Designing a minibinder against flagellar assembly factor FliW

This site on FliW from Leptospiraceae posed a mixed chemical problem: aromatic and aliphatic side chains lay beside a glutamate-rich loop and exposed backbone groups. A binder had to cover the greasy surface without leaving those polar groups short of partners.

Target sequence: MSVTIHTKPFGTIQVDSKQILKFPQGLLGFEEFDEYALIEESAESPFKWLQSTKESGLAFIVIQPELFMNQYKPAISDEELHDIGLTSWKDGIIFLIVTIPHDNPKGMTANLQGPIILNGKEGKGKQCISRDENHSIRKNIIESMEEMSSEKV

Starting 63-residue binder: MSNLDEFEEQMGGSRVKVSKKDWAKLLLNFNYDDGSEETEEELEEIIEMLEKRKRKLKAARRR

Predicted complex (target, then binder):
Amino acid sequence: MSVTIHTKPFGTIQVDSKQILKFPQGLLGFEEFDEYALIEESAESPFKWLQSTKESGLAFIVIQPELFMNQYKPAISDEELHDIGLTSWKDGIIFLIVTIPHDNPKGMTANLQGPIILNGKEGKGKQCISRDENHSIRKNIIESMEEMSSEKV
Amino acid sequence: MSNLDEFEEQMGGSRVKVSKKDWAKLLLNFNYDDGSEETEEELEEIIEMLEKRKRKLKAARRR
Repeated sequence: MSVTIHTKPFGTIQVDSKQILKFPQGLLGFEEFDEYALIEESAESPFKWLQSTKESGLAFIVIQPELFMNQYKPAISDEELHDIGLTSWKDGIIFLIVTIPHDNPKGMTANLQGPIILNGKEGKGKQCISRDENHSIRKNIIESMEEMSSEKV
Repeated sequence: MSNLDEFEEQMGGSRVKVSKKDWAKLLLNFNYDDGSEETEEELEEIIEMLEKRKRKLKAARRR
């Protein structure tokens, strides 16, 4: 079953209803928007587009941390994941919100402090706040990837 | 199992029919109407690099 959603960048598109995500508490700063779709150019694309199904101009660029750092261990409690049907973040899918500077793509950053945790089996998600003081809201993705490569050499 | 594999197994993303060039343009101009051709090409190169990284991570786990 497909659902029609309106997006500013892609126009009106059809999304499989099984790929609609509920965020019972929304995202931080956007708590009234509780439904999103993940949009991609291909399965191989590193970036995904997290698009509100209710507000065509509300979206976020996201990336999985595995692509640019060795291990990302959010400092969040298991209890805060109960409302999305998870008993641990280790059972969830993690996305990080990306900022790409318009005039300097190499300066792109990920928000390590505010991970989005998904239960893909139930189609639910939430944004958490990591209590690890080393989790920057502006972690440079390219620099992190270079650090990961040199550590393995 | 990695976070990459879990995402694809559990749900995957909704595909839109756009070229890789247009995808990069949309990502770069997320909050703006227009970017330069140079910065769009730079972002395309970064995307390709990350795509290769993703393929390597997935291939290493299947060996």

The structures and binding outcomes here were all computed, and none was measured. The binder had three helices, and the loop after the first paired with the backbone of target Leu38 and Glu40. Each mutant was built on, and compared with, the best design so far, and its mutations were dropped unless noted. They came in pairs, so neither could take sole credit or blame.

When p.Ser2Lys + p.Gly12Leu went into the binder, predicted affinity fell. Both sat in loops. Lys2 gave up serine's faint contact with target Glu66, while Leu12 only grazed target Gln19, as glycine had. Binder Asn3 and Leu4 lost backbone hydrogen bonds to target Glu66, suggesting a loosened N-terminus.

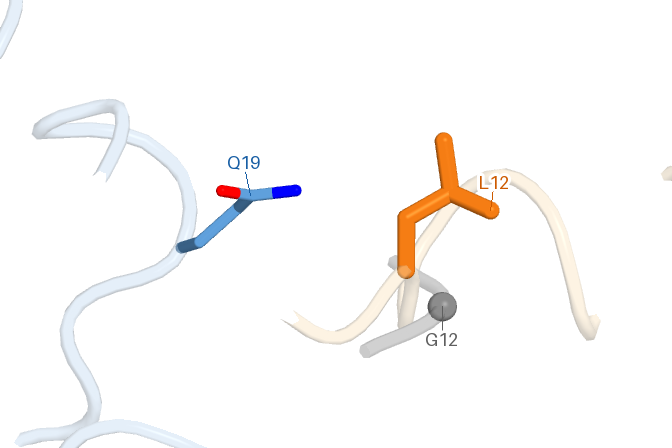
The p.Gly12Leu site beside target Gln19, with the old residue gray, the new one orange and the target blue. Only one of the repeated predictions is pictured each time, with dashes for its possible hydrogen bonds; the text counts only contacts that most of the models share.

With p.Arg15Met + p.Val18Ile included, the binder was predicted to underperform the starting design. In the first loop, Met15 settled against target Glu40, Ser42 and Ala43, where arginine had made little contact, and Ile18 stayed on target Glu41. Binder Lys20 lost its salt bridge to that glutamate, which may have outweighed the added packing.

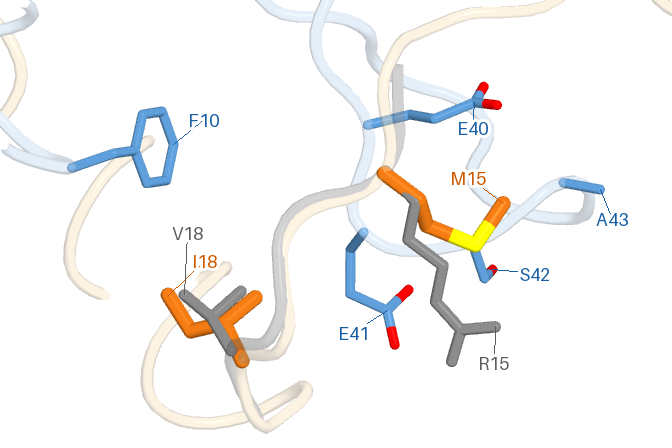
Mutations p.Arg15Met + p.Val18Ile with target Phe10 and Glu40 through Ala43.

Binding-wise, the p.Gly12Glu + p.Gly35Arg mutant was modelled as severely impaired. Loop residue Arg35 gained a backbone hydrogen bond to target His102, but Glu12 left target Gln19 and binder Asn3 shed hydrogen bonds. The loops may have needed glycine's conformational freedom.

#### [Task requirements]
Out of the material above, select every line that holds the string "MSNLDEFEEQMGGSRVKVSKKDWAKLLLNFNYDDGSEETEEELEEIIEMLEKRKRKLKAARRR".

#### [Result]
Starting 63-residue binder: MSNLDEFEEQMGGSRVKVSKKDWAKLLLNFNYDDGSEETEEELEEIIEMLEKRKRKLKAARRR
Amino acid sequence: MSNLDEFEEQMGGSRVKVSKKDWAKLLLNFNYDDGSEETEEELEEIIEMLEKRKRKLKAARRR
Repeated sequence: MSNLDEFEEQMGGSRVKVSKKDWAKLLLNFNYDDGSEETEEELEEIIEMLEKRKRKLKAARRR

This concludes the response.